PRESCOTT – Some members of the local legal community seem to embrace the latest U.S. Supreme Court ruling to bar capital punishment for defendants who were younger than 18 at the time they committed first-degree murder.
The 5-to-4 decision in Roper v. Simmons affects five Arizona defendants who received death sentences and currently are awaiting state or federal appellate action, according to an Arizona Attorney General's Office press release.
Interim Yavapai County Public Defender Janet Lincoln, who has a background in juvenile law, said she is thrilled with the decision and she considers it a step in the right direction.
She said a significant amount of information is now coming in about the human brain suggesting that the last portion of the brain to develop is the frontal lobe, which is the area that calls for judgment, and that it is still developing into one's early 20s.
Youths "do not have very good judgment as teenagers," she said. "I think it is much more humane (not to execute such convicted killers). As a society we have to look at these types of issues."
Lincoln said youths who commit first-degree murder are dangerous and they deserve punishment, but "I certainly do not think that killing them is an appropriate answer."
She said whether someone commits a crime a day before or after his or her 18th birthday may be a two-day difference, but a cut-off date must exist.
"This (the ruling) gives us a clear line," she said. "If they are 18 and they murder someone, that could be a capital murder case. If they are younger than 18, it cannot be a capital murder case."
Yavapai County Superior Court Judge Pro Tem Ralph Hess said the decision will affect any juvenile cases in the future that come before any judicial officer in Yavapai County. No juvenile has received the death penalty in this county since justices reinstated capital punishment in 1976.
"The Supreme Court is giving us guidance with respect to sentencing restriction in those types of cases," he said.
Hess said justices ruled based on the 8th and 14th Amendments.
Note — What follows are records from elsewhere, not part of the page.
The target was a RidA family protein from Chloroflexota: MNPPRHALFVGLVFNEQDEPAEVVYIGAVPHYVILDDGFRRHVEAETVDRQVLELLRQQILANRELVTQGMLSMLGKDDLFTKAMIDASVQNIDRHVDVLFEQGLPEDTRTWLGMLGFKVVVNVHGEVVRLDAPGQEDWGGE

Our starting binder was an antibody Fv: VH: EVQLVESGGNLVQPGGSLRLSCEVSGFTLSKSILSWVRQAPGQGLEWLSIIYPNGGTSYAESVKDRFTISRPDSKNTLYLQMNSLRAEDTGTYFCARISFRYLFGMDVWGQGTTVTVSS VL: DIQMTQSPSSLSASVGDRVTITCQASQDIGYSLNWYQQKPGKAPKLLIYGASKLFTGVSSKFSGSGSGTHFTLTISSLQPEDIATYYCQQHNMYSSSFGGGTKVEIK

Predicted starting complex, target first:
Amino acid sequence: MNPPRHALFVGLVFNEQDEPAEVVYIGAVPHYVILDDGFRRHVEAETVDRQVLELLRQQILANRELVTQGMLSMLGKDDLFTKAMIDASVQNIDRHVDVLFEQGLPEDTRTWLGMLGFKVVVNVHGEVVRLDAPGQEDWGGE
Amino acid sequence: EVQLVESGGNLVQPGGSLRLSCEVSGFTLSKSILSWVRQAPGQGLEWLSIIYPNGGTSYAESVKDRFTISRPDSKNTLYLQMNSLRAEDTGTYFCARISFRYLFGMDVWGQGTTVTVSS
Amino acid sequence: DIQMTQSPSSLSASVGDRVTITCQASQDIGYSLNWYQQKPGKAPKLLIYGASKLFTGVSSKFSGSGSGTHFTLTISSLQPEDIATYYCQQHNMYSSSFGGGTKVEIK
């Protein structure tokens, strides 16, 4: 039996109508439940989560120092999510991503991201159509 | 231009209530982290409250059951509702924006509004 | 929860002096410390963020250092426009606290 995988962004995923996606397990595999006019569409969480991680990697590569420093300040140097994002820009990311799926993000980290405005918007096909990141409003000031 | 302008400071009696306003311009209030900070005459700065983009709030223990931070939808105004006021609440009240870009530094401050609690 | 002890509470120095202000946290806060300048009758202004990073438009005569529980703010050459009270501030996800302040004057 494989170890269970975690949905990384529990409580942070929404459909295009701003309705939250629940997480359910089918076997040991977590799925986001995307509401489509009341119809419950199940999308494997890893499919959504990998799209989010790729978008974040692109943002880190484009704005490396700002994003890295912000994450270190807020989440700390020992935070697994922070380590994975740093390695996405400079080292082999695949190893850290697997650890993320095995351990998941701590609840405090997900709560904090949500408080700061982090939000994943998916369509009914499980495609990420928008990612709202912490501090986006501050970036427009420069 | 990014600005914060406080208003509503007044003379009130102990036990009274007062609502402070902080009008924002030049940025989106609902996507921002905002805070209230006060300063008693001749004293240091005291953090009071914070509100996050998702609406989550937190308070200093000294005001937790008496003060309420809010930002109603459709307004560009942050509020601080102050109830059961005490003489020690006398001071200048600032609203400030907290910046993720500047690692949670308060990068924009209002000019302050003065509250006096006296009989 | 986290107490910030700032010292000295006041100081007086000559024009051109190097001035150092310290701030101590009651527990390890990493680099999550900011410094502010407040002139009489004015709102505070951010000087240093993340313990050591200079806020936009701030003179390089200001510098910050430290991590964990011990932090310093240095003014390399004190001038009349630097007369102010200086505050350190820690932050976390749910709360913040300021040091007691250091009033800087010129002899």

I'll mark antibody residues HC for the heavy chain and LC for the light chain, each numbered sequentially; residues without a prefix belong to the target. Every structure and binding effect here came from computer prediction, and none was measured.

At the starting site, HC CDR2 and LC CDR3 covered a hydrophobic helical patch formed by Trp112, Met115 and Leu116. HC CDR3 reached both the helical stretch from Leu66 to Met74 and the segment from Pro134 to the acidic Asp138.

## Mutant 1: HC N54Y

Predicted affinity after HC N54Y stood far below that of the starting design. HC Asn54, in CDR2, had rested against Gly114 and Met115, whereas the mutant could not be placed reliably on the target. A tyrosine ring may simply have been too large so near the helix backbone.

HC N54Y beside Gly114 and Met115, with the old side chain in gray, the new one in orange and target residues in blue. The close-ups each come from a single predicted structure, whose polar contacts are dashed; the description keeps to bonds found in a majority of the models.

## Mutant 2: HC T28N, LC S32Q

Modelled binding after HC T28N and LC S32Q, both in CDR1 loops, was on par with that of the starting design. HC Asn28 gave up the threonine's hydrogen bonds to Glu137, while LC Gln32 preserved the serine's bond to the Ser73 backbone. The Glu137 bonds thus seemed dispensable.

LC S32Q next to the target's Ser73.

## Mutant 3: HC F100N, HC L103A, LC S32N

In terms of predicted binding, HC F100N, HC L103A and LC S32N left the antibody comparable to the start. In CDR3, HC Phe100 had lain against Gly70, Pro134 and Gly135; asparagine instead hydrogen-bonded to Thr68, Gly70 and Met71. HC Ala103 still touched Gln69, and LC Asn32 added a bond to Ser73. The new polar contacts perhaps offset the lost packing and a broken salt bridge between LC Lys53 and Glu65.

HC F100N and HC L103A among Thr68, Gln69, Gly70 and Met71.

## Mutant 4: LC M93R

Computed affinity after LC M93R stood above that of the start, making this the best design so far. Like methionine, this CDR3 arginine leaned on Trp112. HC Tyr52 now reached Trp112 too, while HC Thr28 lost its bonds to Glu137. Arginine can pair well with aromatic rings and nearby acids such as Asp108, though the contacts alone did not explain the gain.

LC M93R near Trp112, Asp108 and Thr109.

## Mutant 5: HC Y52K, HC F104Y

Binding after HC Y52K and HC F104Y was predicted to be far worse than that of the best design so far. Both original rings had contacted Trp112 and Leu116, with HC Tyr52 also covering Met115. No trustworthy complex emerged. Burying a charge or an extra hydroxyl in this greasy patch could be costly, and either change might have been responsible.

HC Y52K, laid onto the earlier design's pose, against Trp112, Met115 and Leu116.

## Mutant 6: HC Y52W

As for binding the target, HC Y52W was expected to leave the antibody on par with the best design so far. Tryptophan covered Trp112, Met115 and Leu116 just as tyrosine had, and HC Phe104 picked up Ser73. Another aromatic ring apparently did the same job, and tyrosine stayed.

He said although these amendments existed for more than 200 years "the law is dynamic and as the cases come before the U.S. Supreme Court, it makes decisions."
"It becomes the law of the land," he said. "They look at what is presented to them on a given case and then they render the decision based on the rationale that they set forth in the opinion."
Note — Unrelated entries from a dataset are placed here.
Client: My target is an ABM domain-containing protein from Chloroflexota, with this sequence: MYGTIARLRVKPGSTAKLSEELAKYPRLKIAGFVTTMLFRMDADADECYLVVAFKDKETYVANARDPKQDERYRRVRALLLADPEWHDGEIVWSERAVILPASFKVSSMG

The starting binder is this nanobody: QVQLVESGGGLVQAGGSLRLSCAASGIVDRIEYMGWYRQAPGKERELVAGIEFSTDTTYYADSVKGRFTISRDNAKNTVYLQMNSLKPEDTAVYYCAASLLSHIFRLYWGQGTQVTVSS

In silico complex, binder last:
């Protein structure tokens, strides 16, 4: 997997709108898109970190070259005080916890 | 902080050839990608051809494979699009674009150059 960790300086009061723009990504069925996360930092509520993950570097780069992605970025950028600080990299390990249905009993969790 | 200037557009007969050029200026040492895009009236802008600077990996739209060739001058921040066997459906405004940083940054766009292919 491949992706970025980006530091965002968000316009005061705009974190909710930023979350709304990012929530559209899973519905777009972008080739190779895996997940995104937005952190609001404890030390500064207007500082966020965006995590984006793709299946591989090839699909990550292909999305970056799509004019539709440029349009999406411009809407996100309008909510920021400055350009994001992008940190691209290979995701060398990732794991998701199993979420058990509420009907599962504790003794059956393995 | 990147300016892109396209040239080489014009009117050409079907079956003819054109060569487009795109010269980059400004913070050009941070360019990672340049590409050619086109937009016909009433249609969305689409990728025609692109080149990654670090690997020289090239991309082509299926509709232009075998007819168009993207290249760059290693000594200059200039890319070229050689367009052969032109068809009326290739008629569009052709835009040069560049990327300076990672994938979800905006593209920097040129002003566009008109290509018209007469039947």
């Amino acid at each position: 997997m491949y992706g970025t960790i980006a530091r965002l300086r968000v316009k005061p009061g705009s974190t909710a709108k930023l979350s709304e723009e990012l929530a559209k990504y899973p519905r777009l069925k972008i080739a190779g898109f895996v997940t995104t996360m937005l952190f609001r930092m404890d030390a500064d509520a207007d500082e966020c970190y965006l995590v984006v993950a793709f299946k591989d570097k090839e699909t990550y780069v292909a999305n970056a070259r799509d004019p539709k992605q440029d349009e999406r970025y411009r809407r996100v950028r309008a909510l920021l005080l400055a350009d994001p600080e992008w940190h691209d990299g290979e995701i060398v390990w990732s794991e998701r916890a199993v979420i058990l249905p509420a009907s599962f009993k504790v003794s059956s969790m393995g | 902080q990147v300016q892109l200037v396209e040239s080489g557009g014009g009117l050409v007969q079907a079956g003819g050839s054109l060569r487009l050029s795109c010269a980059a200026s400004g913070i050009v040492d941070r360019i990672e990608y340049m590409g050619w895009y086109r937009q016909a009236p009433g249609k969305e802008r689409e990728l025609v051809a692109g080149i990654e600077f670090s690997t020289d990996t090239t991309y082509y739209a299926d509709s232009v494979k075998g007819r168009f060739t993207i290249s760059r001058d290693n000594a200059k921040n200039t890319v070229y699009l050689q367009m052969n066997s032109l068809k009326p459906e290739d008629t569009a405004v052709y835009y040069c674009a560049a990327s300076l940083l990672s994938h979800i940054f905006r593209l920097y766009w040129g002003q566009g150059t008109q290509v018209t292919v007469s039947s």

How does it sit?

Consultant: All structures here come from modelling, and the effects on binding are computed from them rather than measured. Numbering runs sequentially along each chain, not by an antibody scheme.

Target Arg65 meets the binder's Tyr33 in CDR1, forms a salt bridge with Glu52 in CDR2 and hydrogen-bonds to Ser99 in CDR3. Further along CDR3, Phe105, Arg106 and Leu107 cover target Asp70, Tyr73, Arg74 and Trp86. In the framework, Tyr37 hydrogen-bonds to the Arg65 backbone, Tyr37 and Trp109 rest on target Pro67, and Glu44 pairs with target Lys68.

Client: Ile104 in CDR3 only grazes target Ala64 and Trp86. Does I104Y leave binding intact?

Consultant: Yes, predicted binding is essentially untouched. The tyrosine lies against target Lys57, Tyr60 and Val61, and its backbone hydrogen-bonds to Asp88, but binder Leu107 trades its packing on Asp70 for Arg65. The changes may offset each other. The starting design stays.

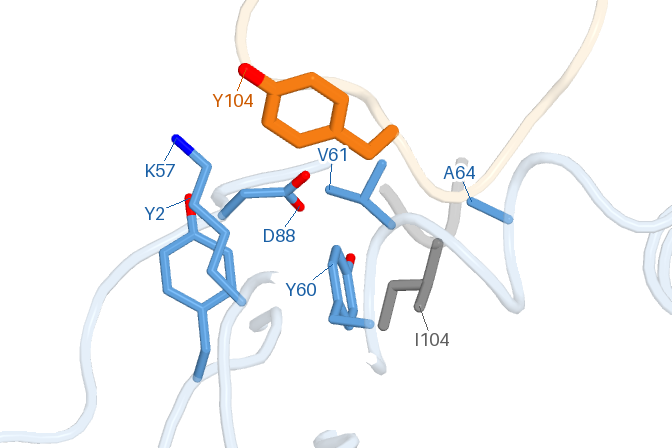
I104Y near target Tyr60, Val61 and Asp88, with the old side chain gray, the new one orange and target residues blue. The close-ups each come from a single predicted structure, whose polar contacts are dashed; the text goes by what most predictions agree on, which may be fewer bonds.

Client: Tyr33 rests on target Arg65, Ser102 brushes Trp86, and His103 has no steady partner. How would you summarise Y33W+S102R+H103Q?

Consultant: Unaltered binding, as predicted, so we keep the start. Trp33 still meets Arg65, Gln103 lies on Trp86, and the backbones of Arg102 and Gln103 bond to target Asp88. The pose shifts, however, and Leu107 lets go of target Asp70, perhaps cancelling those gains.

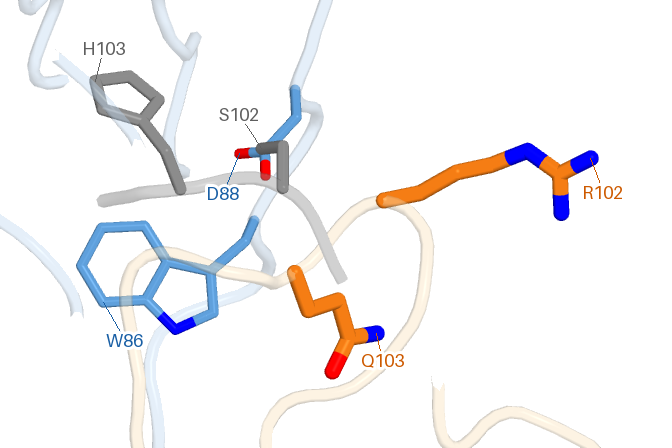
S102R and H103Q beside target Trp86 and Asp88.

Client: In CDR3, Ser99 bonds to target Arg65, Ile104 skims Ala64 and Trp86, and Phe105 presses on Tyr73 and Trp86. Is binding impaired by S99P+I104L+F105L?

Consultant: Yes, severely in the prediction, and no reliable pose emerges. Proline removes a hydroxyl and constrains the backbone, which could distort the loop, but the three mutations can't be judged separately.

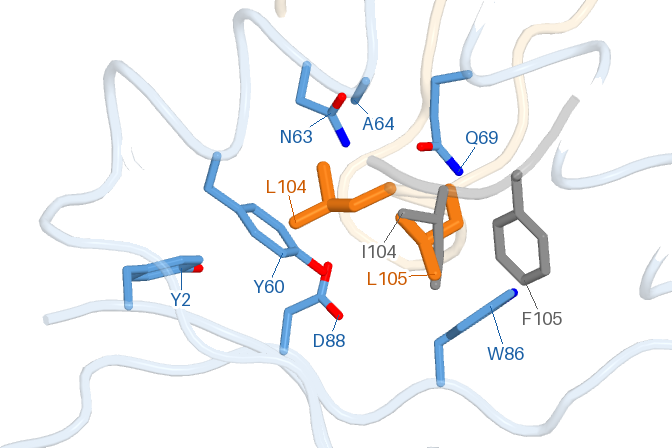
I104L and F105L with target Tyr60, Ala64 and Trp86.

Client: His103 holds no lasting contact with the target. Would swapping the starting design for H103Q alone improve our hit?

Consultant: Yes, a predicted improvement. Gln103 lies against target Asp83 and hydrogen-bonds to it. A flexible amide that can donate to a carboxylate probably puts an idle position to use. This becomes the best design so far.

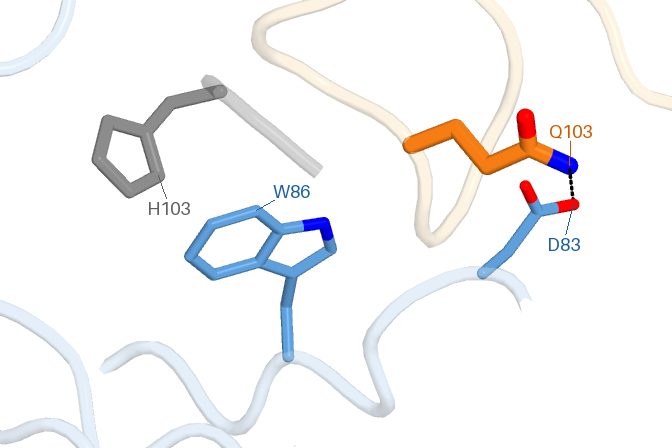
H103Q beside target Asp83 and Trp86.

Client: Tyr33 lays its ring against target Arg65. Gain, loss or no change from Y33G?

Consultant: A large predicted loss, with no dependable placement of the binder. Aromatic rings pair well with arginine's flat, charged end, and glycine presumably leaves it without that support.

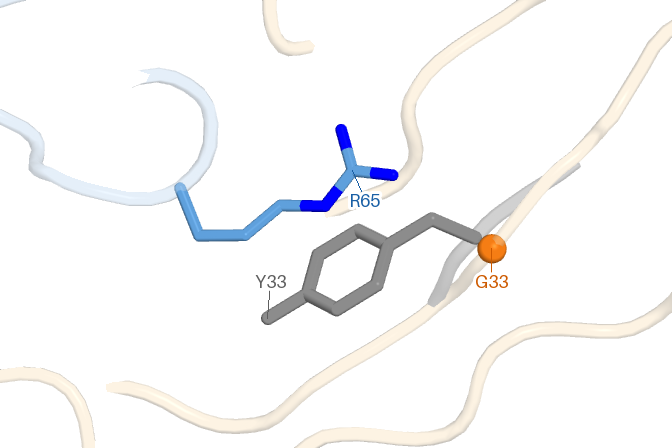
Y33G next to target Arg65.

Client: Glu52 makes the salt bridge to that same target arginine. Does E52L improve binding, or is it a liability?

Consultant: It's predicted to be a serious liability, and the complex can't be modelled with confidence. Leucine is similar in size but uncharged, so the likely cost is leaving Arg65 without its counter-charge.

Deputy Yavapai County Attorney Mark Ainley said, "It doesn't upset me one way or the other."
He said he needs to read the opinion to be able to comment any further.
Deputy Yavapai County Attorney Dennis McGrane said Tuesday that he has a tendency to side with the justices that joined in the dissenting opinion – Sandra Day O'Connor, Antonin Scalia, William Rehnquist and Clarence Thomas.
"I would like to know what was their reasoning," he said, referring to the five justices who joined in the majority opinion.
McGrane said clearly a line should exist when it is appropriate to punish a minor with death. However, courts should decide it on a case-by-case basis, he said, asking what the difference is between a person who committed a crime one day before his or her 18th birthday and an adult who murdered someone a day after his or her 18th birthday.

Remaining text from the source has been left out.